EXERCISE DETAILS
Below, find the line containing "Trial 1 changed"; from there to the final line, print every line exactly and skip the pictures.

DATA EXTRACT

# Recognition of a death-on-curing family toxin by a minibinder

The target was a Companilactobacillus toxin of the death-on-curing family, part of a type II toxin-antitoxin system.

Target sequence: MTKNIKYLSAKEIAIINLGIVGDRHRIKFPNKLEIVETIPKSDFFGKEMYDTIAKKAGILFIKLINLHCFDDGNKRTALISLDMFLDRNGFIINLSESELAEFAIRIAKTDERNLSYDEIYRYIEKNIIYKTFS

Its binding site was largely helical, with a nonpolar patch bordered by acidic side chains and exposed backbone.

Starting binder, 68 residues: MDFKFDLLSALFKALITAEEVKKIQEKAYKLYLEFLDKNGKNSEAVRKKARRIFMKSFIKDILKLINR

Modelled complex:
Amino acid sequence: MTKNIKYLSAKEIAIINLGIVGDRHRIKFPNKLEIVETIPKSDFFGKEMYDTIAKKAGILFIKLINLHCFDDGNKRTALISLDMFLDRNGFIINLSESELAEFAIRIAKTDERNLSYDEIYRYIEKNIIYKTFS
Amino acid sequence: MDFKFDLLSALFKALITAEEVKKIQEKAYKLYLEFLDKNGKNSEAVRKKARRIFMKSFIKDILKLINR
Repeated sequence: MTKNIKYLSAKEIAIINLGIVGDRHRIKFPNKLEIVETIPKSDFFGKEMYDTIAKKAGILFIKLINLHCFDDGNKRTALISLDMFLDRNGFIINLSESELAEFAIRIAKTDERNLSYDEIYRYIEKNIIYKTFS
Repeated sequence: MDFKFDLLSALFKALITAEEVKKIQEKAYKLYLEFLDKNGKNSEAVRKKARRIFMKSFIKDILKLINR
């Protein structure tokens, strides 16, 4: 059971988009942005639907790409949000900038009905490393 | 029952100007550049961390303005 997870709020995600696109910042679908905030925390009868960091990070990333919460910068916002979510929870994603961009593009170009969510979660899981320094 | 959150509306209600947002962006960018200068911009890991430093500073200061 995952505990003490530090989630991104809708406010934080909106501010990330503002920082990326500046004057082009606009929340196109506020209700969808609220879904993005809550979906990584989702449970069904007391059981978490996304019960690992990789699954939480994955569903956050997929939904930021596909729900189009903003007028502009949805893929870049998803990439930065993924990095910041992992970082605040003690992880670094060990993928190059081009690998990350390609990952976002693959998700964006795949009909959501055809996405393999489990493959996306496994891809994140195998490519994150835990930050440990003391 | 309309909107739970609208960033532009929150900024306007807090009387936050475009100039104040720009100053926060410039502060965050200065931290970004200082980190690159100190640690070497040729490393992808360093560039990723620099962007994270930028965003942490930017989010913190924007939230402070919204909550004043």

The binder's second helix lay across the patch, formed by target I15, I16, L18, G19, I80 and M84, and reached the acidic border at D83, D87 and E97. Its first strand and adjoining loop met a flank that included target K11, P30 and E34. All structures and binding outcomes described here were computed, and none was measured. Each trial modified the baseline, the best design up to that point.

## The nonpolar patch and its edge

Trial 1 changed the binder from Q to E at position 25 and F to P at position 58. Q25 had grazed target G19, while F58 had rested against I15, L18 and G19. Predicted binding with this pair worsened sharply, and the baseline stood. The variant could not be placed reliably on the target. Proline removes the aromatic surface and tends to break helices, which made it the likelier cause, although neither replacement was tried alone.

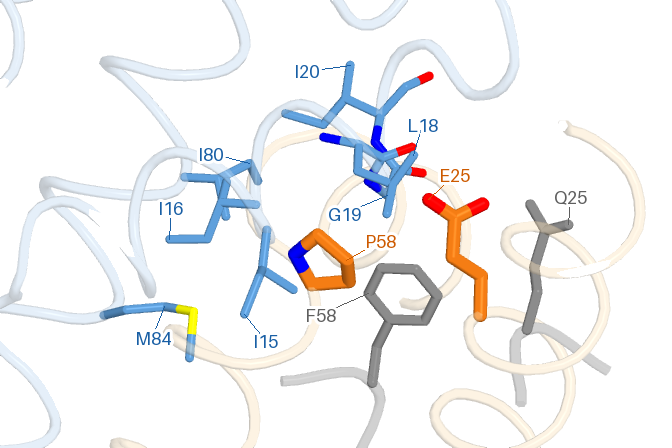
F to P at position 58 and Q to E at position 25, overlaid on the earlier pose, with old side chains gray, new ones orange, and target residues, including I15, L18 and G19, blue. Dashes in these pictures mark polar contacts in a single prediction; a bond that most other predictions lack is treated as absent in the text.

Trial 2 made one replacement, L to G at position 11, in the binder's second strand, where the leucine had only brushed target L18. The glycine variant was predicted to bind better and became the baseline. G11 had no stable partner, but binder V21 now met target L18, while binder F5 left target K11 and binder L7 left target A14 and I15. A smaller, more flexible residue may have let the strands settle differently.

YOUR SOLUTION
Trial 1 changed the binder from Q to E at position 25 and F to P at position 58. Q25 had grazed target G19, while F58 had rested against I15, L18 and G19. Predicted binding with this pair worsened sharply, and the baseline stood. The variant could not be placed reliably on the target. Proline removes the aromatic surface and tends to break helices, which made it the likelier cause, although neither replacement was tried alone.

F to P at position 58 and Q to E at position 25, overlaid on the earlier pose, with old side chains gray, new ones orange, and target residues, including I15, L18 and G19, blue. Dashes in these pictures mark polar contacts in a single prediction; a bond that most other predictions lack is treated as absent in the text.

Trial 2 made one replacement, L to G at position 11, in the binder's second strand, where the leucine had only brushed target L18. The glycine variant was predicted to bind better and became the baseline. G11 had no stable partner, but binder V21 now met target L18, while binder F5 left target K11 and binder L7 left target A14 and I15. A smaller, more flexible residue may have let the strands settle differently.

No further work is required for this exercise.